Credit card debts that represent an expense should not be double counted in the court’s needs analysis.

February 13, 2020

Redden v. Redden, 2020, UT App 22 (Filed February 13, 2020). Husband conceded that some of the expenses underlying the credit card debt included items such as food and gasoline—expenses which had already been accounted for in Spencer’s monthly expenses and fairly excluded from his need and enhanced his ability to pay.

¶38 Finally, Spencer (Husband) argues that the court exceeded its discretion by failing to include his credit card debt in its alimony calculations, claiming that it was reasonably incurred debt “calculated upon the standard of living enjoyed during the marriage.” In this instance, we disagree. As explained below, Spencer’s testimony on this issue was equivocal at best and ultimately failed to provide the court a reasonable basis to conclude the debt should have been included as a separate monthly expense. Accordingly, we affirm the court’s decision on this point.

¶39 In his financial declaration, Spencer listed a monthly expense of $571 for credit card debt. During the hearing, the court questioned Spencer about that debt. Spencer informed the court that he carried a total credit card balance of about $4,700. The court asked Spencer “[w]hat kind of items” he put on his credit card. Spencer responded that he put items like food and gasoline on it, but explained that “a lot of [the debt] was incurred” for replacement household items when the parties separated. The court noted that expenses for food and gasoline were already listed as separate monthly expenses in Spencer’s financial declaration, and it asked Spencer whether his total credit card balance had “continued all the way from the times when you were married to present” or whether his “credit card bills ever reduced down and these amounts were incurred after your separation and you’ve just been carrying the balance.” Spencer responded that he thought he had “maintained a balance for quite a few years” but that his balance had “fluctuated.” When pressed by the court to identify what portion of his present balance he had been carrying since the marriage, rather than provide the court a definite (or an approximate) number, Spencer responded in general terms, stating that “the whole time [the parties] were married [they] struggled to make ends meet.” Ultimately, the court disallowed a monthly expense for the credit card debt because it determined that Spencer had “incurred these debts for family expenses and to include them would double count his expenses.”

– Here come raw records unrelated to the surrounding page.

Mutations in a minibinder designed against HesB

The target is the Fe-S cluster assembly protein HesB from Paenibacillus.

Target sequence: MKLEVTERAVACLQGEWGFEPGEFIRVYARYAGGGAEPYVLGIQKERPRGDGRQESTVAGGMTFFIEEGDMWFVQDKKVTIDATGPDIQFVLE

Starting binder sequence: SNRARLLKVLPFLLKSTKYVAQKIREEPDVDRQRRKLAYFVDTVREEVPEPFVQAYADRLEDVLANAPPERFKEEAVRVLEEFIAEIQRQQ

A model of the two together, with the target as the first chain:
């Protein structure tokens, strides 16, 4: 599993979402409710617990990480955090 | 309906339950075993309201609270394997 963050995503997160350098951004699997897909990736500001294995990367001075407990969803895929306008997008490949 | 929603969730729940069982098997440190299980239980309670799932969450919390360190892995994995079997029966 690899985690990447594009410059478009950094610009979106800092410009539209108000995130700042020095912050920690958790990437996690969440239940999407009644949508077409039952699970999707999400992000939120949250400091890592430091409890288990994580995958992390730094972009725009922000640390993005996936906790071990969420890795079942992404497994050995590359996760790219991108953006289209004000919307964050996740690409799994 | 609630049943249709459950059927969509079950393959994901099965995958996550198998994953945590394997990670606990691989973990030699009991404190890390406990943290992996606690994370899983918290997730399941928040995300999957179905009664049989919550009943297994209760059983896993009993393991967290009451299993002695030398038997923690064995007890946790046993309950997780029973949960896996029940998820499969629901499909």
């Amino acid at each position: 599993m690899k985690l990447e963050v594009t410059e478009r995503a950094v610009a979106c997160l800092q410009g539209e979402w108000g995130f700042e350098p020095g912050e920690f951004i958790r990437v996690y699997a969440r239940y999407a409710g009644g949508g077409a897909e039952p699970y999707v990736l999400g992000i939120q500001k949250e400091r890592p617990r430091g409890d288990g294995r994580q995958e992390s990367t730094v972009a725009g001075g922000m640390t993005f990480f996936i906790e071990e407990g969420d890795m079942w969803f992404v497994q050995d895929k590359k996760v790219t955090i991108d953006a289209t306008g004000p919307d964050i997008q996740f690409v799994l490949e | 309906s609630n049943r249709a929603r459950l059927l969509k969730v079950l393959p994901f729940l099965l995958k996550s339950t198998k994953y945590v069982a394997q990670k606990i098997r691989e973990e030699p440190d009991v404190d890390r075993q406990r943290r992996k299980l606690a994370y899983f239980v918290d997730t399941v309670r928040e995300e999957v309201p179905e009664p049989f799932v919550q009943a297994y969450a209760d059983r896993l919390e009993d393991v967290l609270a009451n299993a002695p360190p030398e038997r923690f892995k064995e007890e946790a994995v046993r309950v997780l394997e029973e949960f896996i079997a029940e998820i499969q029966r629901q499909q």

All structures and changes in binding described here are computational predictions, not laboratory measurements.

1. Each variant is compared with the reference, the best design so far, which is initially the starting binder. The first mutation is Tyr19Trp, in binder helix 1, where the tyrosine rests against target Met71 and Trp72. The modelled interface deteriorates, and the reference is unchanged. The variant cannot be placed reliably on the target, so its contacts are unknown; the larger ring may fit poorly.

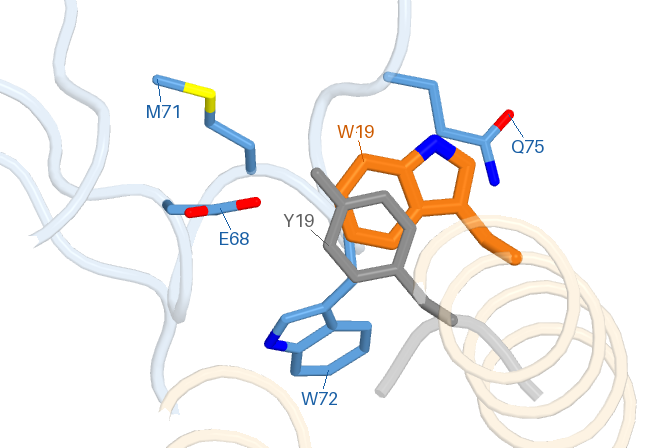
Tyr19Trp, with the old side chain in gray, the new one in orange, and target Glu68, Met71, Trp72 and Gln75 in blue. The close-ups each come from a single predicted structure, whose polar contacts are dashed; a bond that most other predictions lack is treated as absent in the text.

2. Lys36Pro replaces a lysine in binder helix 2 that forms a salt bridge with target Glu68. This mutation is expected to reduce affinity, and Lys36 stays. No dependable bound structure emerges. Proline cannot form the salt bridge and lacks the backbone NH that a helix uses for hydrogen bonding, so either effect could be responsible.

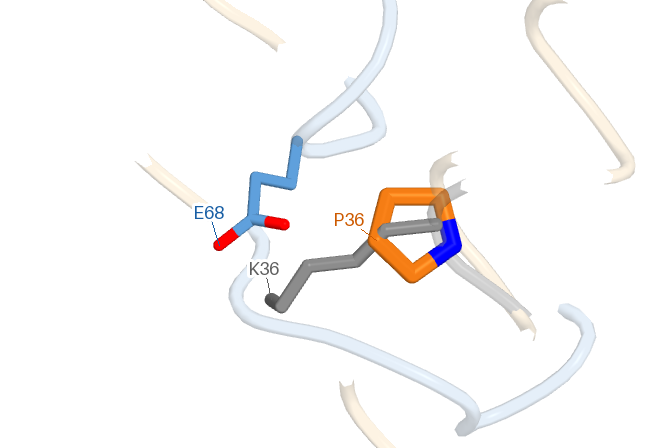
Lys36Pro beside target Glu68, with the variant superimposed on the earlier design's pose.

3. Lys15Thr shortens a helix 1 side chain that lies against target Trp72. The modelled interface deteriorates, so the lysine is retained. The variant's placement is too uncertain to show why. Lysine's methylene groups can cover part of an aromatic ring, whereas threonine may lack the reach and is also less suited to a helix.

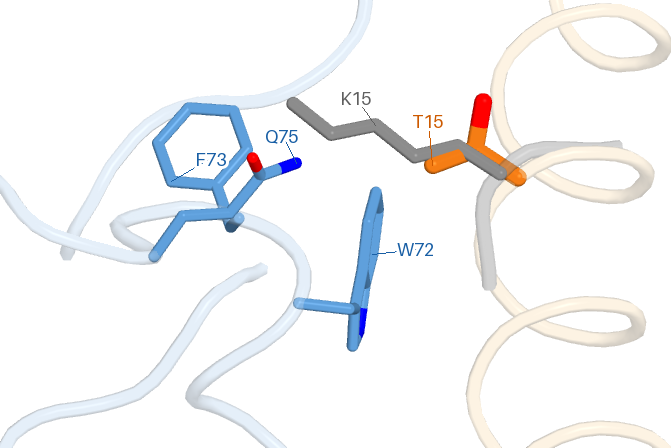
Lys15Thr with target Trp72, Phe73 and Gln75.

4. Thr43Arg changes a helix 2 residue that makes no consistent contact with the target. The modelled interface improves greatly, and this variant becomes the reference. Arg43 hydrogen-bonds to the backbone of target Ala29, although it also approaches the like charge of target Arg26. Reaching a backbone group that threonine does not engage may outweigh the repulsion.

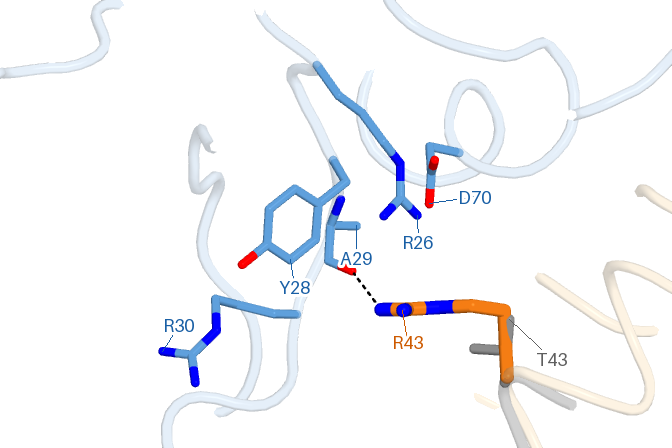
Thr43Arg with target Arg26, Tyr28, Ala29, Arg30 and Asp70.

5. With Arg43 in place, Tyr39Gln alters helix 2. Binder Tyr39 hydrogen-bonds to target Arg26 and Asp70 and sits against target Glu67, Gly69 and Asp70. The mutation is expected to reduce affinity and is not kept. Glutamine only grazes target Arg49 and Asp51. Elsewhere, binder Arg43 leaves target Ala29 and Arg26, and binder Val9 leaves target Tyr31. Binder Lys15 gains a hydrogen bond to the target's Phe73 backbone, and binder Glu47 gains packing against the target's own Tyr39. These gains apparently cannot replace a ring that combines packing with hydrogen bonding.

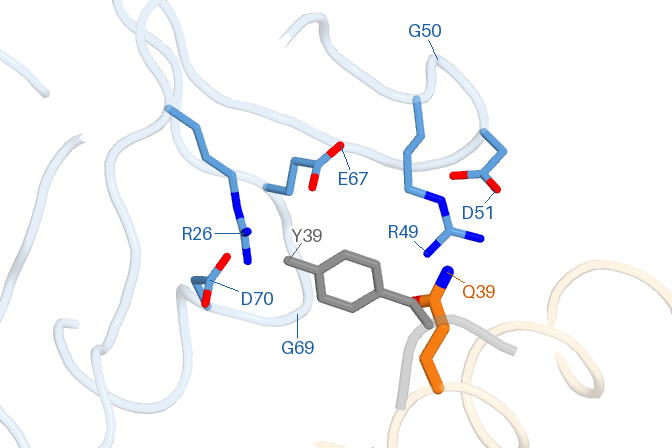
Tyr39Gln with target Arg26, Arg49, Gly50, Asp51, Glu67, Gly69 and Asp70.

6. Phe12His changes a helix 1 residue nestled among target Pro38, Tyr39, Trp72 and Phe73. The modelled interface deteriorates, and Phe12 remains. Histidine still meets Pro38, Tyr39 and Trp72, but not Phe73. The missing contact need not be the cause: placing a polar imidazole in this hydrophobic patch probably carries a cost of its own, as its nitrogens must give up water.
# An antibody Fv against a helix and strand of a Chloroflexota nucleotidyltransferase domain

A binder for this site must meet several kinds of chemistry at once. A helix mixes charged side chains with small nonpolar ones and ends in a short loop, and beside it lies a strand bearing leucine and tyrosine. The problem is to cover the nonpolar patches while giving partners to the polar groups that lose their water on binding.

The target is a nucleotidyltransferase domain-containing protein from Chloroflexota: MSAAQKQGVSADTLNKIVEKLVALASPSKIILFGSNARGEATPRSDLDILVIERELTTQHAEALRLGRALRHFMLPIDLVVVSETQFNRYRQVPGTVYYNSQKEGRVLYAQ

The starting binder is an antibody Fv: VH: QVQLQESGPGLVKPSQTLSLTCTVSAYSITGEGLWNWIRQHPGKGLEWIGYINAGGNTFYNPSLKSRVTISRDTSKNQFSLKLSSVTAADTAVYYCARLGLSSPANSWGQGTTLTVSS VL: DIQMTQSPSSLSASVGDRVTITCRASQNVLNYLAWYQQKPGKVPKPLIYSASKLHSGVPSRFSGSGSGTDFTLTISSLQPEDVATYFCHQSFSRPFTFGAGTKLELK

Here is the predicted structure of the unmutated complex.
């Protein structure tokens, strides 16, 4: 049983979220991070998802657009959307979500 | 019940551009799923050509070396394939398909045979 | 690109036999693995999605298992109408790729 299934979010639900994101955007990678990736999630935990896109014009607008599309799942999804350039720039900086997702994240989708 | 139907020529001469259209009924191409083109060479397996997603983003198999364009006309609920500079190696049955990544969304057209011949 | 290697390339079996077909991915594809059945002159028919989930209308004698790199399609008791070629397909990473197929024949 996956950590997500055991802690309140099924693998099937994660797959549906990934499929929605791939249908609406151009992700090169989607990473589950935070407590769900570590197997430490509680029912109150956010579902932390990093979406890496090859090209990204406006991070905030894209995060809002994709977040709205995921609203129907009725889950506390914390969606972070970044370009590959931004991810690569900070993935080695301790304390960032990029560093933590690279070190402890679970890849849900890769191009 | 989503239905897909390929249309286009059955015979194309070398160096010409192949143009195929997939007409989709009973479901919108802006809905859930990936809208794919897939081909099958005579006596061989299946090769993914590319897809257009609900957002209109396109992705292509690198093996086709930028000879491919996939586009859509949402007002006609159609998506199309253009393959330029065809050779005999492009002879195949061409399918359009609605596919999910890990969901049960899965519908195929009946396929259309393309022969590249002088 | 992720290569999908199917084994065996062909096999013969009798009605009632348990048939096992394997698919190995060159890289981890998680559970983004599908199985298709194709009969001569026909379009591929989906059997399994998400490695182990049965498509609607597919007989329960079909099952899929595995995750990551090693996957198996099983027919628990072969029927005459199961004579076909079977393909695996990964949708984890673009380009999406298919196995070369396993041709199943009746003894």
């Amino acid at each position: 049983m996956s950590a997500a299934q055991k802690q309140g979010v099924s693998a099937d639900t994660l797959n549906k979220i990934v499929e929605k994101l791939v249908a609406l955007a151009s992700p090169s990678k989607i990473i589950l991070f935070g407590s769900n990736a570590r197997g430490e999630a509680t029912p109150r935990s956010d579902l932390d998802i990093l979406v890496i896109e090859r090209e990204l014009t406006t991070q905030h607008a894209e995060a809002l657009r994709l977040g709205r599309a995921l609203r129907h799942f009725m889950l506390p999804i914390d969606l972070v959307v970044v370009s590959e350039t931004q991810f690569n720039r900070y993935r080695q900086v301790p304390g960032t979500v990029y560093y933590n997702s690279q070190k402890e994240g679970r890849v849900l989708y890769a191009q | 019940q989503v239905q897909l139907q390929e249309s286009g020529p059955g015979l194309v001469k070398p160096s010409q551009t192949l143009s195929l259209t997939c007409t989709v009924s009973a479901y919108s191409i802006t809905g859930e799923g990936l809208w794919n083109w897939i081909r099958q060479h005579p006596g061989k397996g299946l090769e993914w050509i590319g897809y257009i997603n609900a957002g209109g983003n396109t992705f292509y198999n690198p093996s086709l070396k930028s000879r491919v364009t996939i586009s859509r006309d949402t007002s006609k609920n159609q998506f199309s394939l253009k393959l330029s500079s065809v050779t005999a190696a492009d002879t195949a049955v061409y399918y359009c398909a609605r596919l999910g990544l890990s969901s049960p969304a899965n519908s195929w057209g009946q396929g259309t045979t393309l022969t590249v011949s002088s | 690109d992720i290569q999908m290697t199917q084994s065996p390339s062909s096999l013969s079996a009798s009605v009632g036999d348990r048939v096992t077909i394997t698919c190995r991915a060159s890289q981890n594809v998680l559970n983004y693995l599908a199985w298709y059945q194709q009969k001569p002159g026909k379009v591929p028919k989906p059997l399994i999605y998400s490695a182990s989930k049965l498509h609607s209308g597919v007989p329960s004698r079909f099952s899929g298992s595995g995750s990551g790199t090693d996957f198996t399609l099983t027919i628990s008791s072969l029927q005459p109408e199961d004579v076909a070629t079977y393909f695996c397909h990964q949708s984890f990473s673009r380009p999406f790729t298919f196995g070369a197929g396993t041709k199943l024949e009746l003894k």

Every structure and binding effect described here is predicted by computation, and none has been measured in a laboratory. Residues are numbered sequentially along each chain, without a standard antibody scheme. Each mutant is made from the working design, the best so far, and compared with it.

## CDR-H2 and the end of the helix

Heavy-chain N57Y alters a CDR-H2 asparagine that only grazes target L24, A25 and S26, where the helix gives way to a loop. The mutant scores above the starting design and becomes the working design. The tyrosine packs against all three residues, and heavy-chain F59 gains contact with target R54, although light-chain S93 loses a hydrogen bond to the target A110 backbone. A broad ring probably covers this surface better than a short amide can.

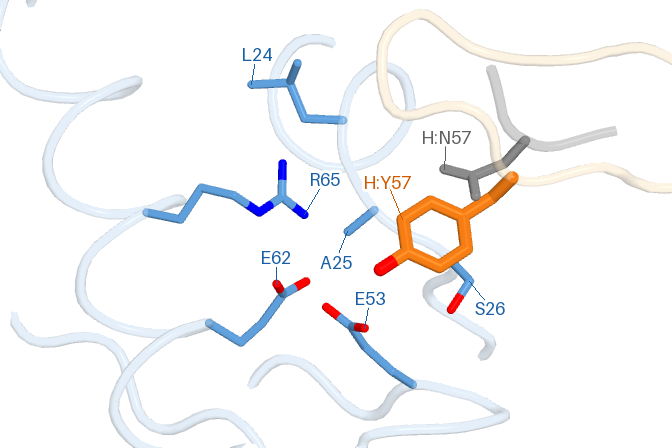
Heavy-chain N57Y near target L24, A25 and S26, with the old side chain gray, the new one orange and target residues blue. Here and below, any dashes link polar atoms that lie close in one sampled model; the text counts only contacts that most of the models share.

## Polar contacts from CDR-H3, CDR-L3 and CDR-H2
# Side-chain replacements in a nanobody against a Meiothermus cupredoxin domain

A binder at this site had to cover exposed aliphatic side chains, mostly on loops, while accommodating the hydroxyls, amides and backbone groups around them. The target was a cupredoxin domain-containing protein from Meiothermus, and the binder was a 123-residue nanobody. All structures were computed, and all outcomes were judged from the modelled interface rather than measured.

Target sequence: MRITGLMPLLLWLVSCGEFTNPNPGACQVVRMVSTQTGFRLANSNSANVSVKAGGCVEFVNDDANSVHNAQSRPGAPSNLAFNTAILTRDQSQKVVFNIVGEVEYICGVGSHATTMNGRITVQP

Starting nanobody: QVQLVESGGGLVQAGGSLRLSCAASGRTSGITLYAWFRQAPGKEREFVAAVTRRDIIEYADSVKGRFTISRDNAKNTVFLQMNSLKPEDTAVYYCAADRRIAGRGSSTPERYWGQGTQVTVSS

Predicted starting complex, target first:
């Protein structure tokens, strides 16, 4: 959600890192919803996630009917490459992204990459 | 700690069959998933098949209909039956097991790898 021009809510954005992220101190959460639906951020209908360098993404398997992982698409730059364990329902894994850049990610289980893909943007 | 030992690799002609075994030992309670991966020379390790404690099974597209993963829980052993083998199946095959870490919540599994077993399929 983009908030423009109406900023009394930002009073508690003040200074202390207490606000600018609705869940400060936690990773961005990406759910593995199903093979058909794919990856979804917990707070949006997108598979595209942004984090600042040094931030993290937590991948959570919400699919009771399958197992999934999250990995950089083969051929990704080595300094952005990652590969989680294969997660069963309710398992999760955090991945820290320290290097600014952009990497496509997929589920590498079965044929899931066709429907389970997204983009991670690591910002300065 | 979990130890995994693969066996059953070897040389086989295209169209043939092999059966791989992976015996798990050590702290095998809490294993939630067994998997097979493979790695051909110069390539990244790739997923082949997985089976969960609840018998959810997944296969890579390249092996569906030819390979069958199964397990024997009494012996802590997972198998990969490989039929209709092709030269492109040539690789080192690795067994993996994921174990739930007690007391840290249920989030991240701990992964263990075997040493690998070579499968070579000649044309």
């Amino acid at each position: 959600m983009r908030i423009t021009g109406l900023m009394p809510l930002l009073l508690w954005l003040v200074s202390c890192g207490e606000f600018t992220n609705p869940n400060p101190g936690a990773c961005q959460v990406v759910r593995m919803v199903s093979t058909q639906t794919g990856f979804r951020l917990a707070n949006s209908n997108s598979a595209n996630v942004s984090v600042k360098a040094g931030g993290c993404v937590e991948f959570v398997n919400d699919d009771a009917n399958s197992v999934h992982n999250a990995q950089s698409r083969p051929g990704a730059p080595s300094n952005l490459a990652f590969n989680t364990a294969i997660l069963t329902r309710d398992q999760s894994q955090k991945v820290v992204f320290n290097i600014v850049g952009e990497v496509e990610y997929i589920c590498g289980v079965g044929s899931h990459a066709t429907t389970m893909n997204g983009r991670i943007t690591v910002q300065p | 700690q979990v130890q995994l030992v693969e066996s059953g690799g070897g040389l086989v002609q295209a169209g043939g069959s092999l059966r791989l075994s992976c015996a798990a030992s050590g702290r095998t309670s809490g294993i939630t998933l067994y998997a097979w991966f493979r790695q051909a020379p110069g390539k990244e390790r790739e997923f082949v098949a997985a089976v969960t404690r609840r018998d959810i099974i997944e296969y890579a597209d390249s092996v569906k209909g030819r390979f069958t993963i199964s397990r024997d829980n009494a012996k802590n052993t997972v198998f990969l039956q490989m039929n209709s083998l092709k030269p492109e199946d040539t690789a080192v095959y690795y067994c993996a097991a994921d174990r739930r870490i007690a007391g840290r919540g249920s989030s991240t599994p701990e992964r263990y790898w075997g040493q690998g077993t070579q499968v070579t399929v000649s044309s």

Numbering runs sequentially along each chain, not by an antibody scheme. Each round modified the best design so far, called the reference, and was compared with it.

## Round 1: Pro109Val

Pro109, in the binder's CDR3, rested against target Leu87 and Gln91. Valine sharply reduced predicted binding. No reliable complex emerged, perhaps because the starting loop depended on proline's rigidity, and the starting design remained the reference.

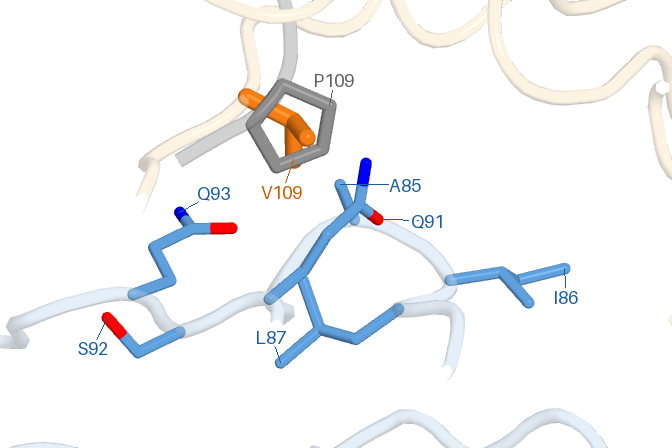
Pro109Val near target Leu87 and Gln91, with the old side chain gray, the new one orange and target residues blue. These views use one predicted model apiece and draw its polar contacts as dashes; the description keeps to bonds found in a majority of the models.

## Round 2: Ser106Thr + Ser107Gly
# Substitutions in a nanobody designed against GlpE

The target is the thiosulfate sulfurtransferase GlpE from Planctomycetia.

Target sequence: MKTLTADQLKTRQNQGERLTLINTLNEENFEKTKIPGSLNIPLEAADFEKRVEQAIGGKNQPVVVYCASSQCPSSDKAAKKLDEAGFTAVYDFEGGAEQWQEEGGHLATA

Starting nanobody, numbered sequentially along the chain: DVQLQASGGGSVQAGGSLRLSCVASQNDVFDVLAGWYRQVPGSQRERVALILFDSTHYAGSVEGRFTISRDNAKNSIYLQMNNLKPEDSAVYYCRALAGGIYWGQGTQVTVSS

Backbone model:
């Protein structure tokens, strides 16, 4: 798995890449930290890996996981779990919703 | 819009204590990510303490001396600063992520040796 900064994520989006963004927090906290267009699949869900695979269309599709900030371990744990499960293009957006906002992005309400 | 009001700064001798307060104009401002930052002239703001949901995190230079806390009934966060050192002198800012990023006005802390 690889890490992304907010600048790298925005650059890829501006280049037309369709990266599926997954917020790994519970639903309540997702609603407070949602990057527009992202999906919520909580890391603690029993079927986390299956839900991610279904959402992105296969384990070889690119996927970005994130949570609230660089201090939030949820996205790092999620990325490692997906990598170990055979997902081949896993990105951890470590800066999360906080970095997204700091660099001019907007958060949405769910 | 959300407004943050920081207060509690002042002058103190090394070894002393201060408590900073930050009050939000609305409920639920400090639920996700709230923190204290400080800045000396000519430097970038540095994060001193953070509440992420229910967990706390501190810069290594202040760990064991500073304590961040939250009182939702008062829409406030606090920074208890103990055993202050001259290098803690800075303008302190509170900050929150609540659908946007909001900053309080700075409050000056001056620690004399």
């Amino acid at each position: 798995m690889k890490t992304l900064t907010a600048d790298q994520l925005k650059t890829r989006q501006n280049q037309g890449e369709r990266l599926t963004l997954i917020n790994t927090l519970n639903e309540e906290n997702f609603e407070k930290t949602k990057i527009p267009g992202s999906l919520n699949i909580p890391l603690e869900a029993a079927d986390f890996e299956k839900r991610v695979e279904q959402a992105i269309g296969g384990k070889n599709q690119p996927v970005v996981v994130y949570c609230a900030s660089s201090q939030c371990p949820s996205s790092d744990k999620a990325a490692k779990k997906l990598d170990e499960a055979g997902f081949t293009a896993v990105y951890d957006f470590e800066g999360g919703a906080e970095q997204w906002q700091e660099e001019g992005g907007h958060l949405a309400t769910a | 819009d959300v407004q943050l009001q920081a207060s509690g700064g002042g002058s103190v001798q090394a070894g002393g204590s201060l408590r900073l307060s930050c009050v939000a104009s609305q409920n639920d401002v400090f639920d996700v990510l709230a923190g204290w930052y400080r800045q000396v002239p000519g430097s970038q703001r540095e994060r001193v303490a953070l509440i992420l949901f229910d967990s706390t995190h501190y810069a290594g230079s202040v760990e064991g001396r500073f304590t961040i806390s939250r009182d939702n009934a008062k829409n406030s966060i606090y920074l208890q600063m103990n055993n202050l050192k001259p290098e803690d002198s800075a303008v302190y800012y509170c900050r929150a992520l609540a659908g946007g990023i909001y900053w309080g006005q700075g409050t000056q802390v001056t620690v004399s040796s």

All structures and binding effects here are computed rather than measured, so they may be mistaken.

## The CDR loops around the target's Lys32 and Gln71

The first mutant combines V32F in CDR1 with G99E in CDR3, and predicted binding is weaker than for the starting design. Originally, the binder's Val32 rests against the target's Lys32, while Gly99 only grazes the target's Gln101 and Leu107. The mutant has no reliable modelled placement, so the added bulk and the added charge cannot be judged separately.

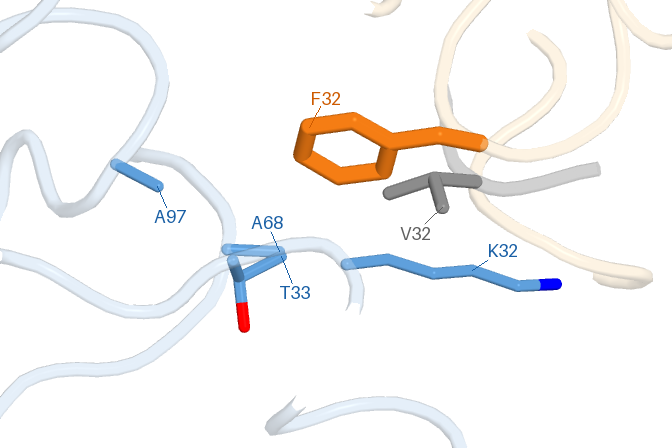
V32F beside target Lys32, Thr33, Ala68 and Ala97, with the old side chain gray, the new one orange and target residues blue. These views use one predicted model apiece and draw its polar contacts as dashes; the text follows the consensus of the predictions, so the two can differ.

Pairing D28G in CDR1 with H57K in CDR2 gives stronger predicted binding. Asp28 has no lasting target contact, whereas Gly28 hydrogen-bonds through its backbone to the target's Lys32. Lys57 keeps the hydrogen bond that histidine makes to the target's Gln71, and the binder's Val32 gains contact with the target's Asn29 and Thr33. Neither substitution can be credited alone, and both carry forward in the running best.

¶40 The court did not exceed its discretion in declining to include the credit card debt as a monthly expense in its assessment of Spencer’s needs and ability to provide alimony. While Spencer included the $571 monthly payment as a line-item expense, he did not provide the court with a reasonable basis from which to determine whether the claimed monthly expense (or the debt underlying it) represented needs distinct from those already accounted for (such as food or gasoline), or whether it represented a purely marital debt Spencer had assumed and carried forward. Indeed, when asked at trial to clarify what portion of the balance he had been carrying from the time of the marriage (as opposed to that representing Spencer’s other expenses), Spencer was unable to do so and instead only generally responded that the parties had struggled to make ends meet during the marriage and that the credit card balance had “fluctuated” through the years. See Taft v. Taft, 2016 UT App 135, ¶¶ 16–26, 379 P.3d 890 (concluding that the trial court’s determination with respect to the payor spouse’s financial resources was not error where the evidence at trial “largely left [the court] to its own resources to untangle complex financial issues,” explaining that in such circumstances “the presumption of validity we afford to a trial court when it adjusts the financial interests of parties to a divorce is at its most robust”). Further, Spencer himself conceded that some of the expenses underlying the anticipated ongoing debt included items such as food and gasoline—expenses which, as the court noted, had already been accounted for in Spencer’s monthly expenses.

¶41 Stated another way, Spencer’s testimony with respect to the credit card debt fairly suggested to the court that, rather than representing an expense reasonably incurred during the marriage, the debt was instead the product of a mechanism used to pay various expenses both during and after the marriage, including those (as Spencer conceded) already accounted for in the court’s needs analysis. See Barrani v. Barrani, 2014 UT App 204, ¶ 27, 334 P.3d 994. In these circumstances, where the evidence before the court did not provide a reasonable basis to conclude that the debt was a marital debt apart from needs already factored in, the court acted within its discretion by declining to include the debt as a separate monthly expense in its evaluation of Spencer’s ongoing needs and ability to pay alimony.